TheDC: What do you think is so powerful about the anti-colonial thesis in explaining Obama’s actions?
Dinesh D’Souza (DD): In understanding a man, you have to give a psychologically compelling account of what drives him. So, for example, let’s say one would hypothesize that Obama was a Maoist. Even if this was usually a valuable lens in explaining his policies, the question would remain, “Yeah, but how did he become a Maoist?” Maoism seems awfully remote from his actual life. So where did he pick it up and how did it have such a big influence on him?
So the point being that we need a theory that is rooted in Obama’s own history, and the beauty of it is that Obama has written extensively about his own history. He tells us where his dreams come from and he says in no uncertain terms that they come from his father. His father was, without a doubt, an anti-colonialist. This is reflected in his father’s writings, such as his 1965 article on African socialism.

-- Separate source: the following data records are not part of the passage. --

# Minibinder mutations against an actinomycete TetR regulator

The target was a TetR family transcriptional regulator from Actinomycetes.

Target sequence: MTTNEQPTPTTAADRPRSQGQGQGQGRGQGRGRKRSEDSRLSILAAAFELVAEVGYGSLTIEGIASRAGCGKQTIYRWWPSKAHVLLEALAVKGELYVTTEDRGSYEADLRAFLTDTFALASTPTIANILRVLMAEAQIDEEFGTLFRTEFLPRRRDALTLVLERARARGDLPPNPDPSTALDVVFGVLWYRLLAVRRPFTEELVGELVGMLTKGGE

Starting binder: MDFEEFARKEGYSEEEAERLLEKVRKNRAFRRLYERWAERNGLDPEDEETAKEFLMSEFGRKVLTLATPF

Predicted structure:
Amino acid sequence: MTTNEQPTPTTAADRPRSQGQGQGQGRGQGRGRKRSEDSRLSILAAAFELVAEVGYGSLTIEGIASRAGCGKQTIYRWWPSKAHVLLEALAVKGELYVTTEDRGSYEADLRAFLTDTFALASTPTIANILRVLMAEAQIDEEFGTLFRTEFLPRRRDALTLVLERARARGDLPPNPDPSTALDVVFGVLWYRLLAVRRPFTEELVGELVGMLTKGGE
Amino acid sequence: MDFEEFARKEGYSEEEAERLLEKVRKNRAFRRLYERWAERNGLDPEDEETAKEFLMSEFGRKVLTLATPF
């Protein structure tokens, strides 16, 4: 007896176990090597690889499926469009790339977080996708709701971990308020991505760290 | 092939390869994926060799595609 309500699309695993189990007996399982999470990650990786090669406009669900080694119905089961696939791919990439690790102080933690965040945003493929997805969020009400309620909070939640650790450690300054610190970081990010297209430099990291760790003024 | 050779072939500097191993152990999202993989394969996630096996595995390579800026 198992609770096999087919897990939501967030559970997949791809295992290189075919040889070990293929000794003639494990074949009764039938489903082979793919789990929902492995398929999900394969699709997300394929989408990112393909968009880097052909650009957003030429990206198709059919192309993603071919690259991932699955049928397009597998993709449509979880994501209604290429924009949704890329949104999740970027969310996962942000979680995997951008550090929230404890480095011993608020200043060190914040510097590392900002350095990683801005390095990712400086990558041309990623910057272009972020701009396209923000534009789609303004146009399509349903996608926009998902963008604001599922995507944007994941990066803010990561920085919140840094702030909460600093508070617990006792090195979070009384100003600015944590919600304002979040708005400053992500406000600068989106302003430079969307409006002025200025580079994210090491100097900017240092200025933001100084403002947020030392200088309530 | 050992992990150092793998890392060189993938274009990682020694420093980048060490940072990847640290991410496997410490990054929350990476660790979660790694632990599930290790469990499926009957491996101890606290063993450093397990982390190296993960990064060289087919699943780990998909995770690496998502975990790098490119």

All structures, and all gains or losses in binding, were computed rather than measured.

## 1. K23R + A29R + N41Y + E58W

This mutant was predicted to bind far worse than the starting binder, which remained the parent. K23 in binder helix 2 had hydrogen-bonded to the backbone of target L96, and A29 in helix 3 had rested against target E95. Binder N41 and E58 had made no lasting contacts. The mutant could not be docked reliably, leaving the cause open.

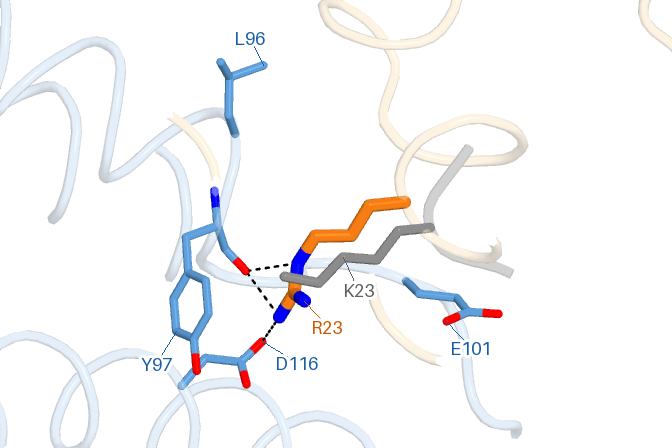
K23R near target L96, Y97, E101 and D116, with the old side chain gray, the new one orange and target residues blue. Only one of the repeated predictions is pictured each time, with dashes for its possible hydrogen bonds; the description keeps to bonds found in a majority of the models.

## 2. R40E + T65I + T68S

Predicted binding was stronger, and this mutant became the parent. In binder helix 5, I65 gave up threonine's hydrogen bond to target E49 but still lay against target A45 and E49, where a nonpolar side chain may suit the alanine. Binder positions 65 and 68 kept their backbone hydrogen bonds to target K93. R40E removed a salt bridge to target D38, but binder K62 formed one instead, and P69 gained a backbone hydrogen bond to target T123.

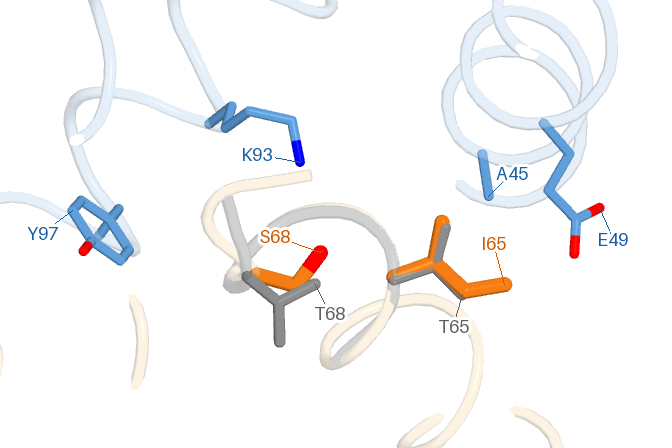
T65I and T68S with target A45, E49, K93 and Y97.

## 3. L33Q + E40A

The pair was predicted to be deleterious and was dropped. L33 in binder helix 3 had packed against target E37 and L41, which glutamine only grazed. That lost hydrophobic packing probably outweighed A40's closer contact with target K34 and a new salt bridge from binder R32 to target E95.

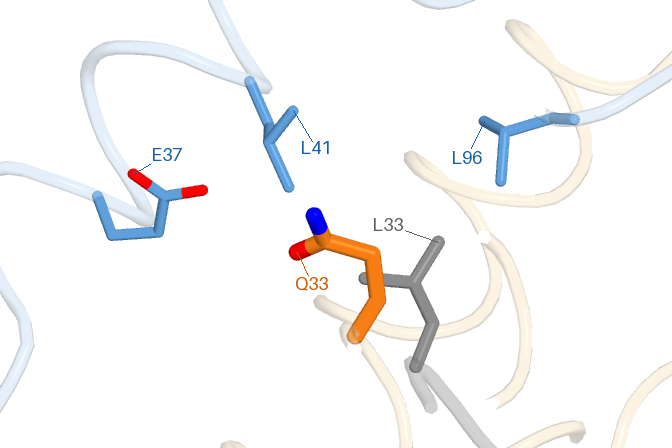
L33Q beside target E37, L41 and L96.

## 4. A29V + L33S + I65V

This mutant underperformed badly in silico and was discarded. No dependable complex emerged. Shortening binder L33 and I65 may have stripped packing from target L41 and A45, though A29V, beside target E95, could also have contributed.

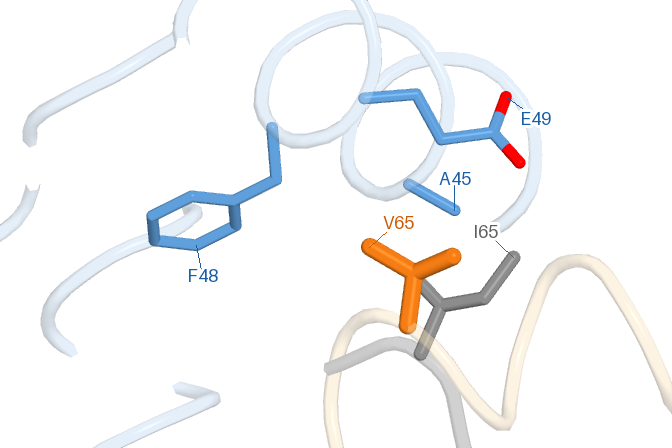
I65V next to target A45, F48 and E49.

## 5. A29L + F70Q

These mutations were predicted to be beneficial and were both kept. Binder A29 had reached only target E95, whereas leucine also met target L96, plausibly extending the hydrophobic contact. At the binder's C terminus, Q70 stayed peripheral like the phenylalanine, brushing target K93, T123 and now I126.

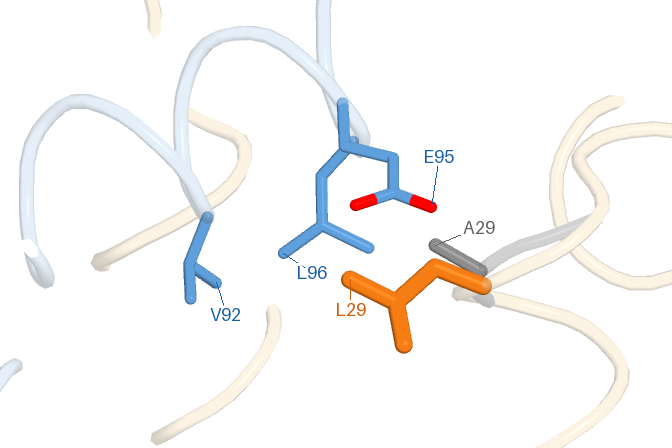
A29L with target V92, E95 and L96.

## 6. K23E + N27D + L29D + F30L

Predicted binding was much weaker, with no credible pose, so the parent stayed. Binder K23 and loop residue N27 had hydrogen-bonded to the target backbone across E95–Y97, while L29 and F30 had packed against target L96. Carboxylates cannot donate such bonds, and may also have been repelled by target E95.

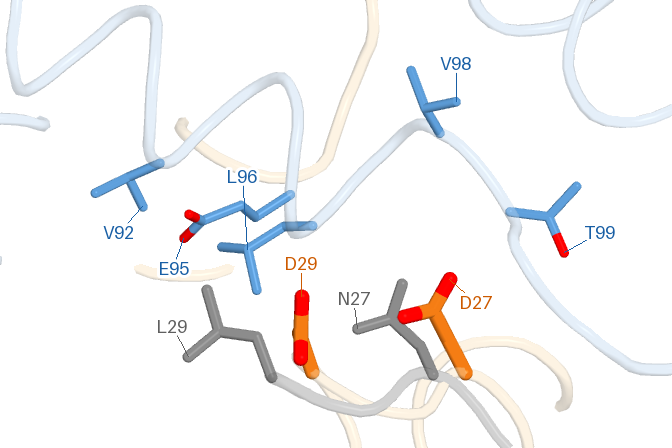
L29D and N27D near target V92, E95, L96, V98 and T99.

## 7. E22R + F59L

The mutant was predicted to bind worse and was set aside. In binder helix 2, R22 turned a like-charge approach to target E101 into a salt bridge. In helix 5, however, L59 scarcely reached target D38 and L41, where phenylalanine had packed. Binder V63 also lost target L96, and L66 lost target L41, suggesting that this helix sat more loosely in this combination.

So Obama’s father is a socialist but he fits the socialism into a larger anti-colonialism. And so this gives us a very interesting hypothesis to work with, mainly, that Obama has embraced his father’s anti-colonialism. And then the question becomes, how helpful is that model in explaining Obama’s actions and in predicting what he will do in the future? So that’s my starting point in approaching this thesis.
TheDC: And ultimately, where do you think he picked up this worldview more from, was it more from his father or his mother do you think?
DD: Well, so here’s what I would say. He picked up uncritical reverence of his father from his mother. So he got this idea of his father as the mythic figure, larger than life, the great man of Africa. This image of his father was greatly reinforced by a crucial incident that happened when his father came to visit him at the age of ten. Obama writes extensively about this incident in his book [Dreams from my Father]. It’s about when his father came to speak at his school, and the mesmerizing impact that he had on students.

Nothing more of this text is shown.